Presidents of both parties have experience aplenty with patronage misfires. Some are relatively minor, such as Barack Obama’s selection of a donor to run the outpost in Luxembourg, who was such a bully that career diplomats volunteered to go to Iraq or Afghanistan for a better environment, according to an internal investigation. Others are more egregious, such as George W. Bush’s elevation of his campaign manager’s long-time friend to run FEMA and the subsequent botched federal response to Hurricane Katrina. Clinton famously used sleepovers in the Lincoln bedroom to thank donors and rewarded three early backers from New Hampshire with ambassadorships after the state gave his 1992 campaign a second-wind.

There are instances where political allies thrive in the job. Former Commerce Secretary Penny Pritzker leveraged her global stature to help Obama keep the business community appeased during Obama’s second term — and kept her personal jet at the ready for last-minute trips out of Andrews Air Force Base — and Obama’s appointment of Caroline Kennedy to Tokyo was a clear demonstration of his administration’s commitment to Asia and women. Margaret Spellings’ tenure at the Education Department under George W. Bush was a signal that he wanted one of his longest-serving aides and a trusted friend to take ownership of that policy portfolio.

Every President has the power to reward loyalty. But as with all things Trump, he’s leaning into what used to be a fringe perk and making it a major part of his approach to governing.
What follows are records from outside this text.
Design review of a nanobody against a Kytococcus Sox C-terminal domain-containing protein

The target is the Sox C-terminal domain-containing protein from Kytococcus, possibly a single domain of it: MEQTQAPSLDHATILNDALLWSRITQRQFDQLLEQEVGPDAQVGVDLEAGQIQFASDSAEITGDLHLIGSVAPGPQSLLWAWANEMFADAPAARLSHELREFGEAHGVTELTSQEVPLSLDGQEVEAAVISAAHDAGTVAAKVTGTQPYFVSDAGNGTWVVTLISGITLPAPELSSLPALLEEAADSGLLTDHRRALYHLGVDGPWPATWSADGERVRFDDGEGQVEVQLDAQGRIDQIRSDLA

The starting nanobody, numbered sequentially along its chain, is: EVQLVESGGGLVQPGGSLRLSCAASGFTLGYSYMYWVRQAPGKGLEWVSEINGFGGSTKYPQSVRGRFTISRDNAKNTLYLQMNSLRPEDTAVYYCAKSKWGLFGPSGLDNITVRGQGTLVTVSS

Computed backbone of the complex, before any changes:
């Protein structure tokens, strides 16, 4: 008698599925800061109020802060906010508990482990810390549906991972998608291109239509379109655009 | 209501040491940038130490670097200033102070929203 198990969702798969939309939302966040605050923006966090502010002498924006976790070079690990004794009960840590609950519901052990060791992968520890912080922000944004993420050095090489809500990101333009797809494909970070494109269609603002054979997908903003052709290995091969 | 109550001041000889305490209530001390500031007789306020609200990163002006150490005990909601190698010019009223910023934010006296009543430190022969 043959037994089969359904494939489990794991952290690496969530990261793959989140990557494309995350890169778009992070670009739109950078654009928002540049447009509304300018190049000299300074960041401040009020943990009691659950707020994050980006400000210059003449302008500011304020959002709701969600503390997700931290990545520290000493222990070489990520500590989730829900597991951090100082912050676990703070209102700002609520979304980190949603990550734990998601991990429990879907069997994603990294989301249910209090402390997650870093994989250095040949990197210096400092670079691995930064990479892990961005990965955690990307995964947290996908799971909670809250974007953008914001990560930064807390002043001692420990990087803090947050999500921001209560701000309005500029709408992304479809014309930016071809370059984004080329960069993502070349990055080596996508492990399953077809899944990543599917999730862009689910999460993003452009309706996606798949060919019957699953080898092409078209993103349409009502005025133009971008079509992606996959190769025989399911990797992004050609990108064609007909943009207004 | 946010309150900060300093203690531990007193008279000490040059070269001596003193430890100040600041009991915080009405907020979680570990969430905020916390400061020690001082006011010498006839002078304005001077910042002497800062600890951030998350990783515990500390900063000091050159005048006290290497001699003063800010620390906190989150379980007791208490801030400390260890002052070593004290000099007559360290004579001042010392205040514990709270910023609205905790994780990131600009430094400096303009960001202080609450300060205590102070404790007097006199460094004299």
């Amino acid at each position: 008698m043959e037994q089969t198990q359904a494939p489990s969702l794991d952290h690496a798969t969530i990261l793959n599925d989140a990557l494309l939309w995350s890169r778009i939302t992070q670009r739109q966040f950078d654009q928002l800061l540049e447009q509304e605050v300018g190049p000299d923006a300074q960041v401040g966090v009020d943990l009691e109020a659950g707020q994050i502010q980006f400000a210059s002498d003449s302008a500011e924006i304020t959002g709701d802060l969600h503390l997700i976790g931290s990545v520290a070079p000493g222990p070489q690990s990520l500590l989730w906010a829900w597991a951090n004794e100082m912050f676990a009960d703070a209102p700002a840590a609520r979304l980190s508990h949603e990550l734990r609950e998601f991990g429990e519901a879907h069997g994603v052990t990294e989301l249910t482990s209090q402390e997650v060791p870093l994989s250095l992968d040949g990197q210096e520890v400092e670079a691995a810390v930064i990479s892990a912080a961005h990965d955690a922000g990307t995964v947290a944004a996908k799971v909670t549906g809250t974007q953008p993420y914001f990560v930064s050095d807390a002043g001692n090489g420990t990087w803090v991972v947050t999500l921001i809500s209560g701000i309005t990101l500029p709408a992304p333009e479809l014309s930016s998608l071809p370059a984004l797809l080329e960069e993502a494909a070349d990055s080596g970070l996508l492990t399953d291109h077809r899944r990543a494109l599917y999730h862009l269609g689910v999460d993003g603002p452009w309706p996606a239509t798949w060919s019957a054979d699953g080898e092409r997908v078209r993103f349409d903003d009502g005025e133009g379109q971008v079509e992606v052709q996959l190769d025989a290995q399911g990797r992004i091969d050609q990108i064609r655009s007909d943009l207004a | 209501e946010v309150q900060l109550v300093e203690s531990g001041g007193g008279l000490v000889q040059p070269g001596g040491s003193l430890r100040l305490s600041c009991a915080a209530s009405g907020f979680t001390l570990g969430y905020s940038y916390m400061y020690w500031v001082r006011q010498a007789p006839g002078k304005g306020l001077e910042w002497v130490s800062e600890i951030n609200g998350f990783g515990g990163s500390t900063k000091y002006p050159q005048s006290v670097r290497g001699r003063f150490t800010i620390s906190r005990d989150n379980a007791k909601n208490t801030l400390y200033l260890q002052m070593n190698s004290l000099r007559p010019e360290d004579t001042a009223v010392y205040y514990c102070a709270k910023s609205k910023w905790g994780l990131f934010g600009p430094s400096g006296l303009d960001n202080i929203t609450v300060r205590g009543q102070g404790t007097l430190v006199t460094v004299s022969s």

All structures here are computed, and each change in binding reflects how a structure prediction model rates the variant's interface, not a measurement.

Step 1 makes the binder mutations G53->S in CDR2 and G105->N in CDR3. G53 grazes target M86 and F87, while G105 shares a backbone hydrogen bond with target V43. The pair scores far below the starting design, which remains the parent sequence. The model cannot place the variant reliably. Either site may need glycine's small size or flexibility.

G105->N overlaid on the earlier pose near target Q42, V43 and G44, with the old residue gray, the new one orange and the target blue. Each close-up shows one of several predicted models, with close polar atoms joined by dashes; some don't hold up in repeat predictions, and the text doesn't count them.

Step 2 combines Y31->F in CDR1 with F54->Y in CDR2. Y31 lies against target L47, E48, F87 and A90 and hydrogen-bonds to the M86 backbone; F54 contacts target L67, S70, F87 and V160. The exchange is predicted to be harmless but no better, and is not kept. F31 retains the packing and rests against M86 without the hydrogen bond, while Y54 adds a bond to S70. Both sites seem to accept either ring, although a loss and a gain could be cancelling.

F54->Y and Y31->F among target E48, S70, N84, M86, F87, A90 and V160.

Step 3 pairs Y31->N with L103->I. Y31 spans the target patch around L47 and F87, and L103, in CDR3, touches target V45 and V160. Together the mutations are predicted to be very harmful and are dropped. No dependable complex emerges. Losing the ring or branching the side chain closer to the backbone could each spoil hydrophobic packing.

According to the American Foreign Service Association, Trump has installed non-career foreign service offices into 43% of the top jobs at the State Department, a break from predecessors Obama (30%), Bush (32%) and Clinton (28%). You have to go back to President Ronald Reagan (38%) to find something as blatant in circumventing the career State Department corps.

And before you roll your eyes at career diplomats being sidelined for the super-rich as Beltway elitist squabbling, consider this: According to Marquette Law School associate professor Ryan Scoville’s research on diplomatic picks from 1980 until last year, the political hires are objectively less qualified. Now extrapolate that across all of the federal government that is confronting a global pandemic and argue that competence doesn’t matter.